Collected data entries
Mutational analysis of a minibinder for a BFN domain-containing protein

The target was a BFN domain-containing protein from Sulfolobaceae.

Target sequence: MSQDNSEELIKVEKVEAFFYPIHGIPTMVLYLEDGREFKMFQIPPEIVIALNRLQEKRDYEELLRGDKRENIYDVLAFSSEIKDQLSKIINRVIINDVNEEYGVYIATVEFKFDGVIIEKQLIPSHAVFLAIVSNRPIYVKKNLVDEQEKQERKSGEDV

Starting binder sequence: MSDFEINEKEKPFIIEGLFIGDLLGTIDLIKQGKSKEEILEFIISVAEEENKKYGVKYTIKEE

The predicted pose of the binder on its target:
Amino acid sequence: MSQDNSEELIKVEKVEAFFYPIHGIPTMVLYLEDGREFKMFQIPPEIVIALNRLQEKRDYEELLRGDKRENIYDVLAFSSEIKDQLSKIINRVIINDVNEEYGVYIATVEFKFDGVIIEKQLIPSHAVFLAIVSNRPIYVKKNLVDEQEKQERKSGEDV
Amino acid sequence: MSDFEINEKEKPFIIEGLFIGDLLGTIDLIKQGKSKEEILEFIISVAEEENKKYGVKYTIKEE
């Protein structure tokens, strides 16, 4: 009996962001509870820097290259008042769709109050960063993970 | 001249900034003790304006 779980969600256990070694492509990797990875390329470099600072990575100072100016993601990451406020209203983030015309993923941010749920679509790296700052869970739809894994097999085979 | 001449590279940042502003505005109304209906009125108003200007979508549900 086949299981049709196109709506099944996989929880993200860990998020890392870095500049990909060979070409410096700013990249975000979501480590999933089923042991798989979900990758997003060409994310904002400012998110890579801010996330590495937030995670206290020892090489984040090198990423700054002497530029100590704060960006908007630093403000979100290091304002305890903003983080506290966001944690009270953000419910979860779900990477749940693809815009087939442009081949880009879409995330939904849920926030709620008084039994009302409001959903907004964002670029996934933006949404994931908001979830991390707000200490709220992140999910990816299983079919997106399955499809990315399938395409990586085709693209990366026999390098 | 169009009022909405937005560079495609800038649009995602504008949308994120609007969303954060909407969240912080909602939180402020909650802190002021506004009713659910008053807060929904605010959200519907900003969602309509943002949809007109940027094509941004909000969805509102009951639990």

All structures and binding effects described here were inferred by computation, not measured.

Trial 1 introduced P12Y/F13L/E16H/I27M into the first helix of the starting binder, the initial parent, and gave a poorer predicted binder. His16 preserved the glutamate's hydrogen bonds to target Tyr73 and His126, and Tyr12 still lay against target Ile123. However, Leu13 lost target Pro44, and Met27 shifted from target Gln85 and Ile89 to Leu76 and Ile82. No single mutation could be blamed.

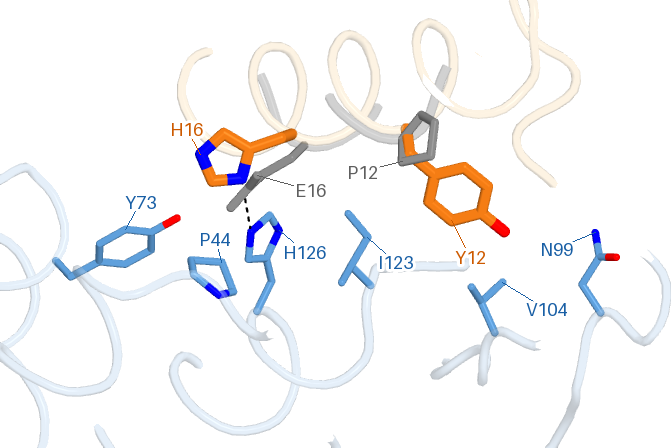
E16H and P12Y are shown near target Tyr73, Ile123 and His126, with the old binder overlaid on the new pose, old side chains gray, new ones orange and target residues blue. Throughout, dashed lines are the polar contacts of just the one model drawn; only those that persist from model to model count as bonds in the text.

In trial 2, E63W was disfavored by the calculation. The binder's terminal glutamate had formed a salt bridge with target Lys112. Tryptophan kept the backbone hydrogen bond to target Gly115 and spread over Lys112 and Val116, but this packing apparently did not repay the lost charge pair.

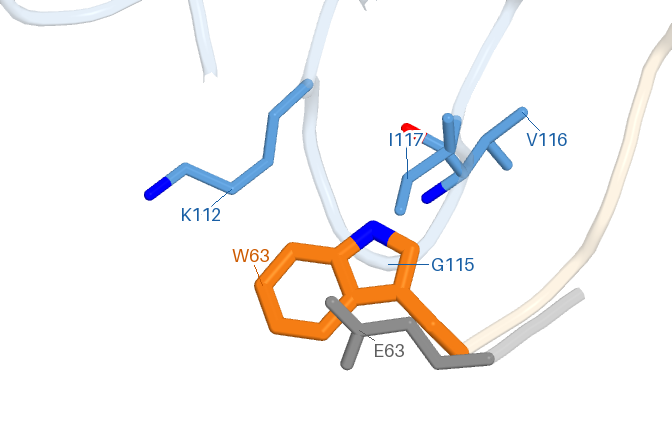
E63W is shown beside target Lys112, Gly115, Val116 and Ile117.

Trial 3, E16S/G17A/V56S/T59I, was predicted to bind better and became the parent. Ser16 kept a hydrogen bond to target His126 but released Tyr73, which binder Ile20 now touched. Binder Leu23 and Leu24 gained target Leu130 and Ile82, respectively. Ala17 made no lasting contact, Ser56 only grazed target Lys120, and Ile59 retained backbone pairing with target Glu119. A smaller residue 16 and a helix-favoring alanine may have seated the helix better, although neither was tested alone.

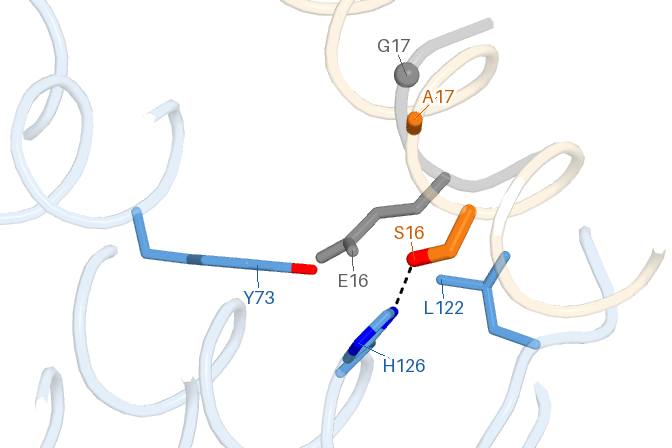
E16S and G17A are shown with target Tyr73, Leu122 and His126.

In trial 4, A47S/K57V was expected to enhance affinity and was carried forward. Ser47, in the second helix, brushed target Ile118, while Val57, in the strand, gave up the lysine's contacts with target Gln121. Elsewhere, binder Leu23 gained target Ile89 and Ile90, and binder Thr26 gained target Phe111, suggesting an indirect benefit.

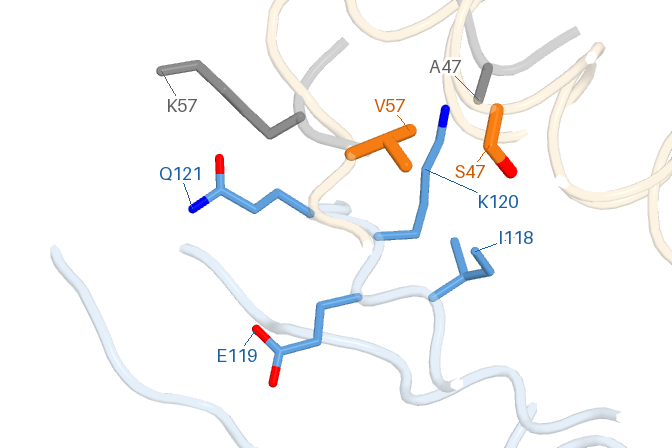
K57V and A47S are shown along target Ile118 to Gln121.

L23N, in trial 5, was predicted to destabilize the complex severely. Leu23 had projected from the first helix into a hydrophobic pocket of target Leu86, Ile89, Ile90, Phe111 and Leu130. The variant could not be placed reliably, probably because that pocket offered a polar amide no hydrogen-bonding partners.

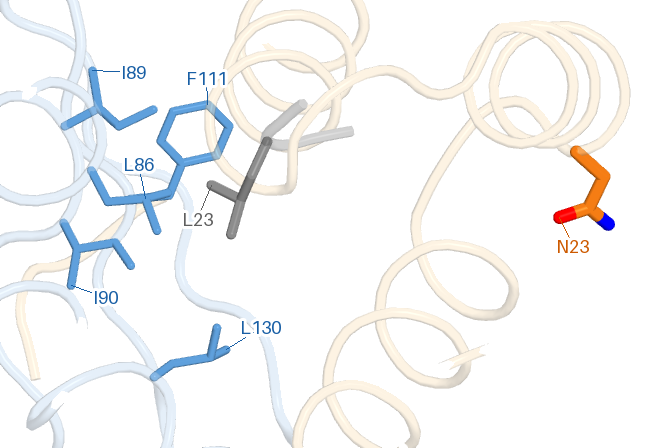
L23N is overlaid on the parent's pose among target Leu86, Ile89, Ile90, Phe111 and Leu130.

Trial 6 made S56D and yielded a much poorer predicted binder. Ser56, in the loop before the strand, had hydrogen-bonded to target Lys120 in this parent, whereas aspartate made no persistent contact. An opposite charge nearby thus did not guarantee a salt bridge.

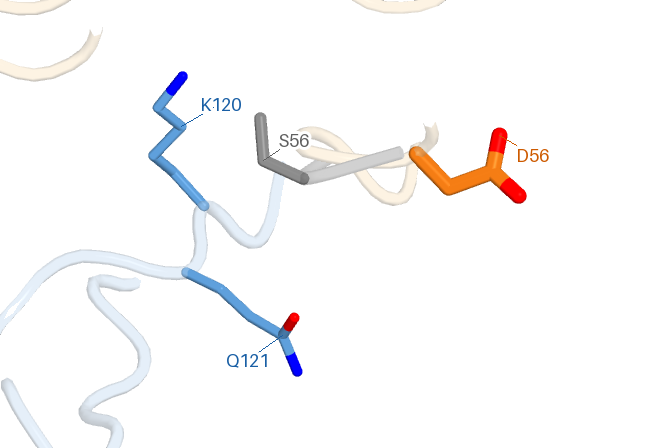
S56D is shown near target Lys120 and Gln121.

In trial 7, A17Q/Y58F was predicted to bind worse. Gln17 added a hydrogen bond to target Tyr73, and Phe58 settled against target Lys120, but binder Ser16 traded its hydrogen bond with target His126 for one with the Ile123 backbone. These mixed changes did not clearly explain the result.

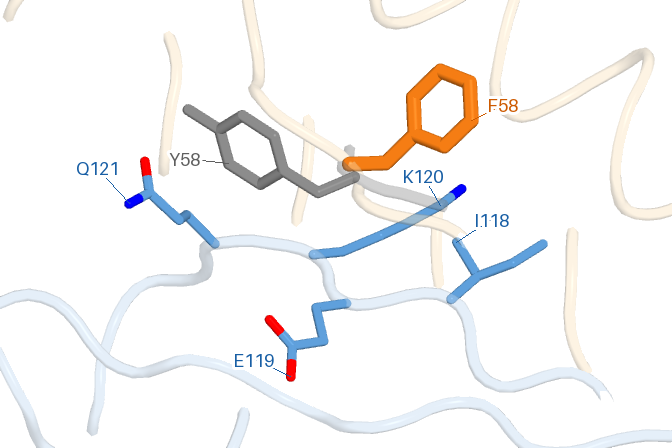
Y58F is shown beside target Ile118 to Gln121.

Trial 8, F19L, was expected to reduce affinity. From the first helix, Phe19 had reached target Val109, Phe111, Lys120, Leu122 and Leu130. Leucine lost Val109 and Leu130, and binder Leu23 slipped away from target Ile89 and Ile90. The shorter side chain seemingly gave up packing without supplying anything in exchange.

▶ **WORK TO COMPLETE**
For every line of the data above that contains "overlaid", copy that line.

▶ **COMPLETED TASK**
E16H and P12Y are shown near target Tyr73, Ile123 and His126, with the old binder overlaid on the new pose, old side chains gray, new ones orange and target residues blue. Throughout, dashed lines are the polar contacts of just the one model drawn; only those that persist from model to model count as bonds in the text.
L23N is overlaid on the parent's pose among target Leu86, Ile89, Ile90, Phe111 and Leu130.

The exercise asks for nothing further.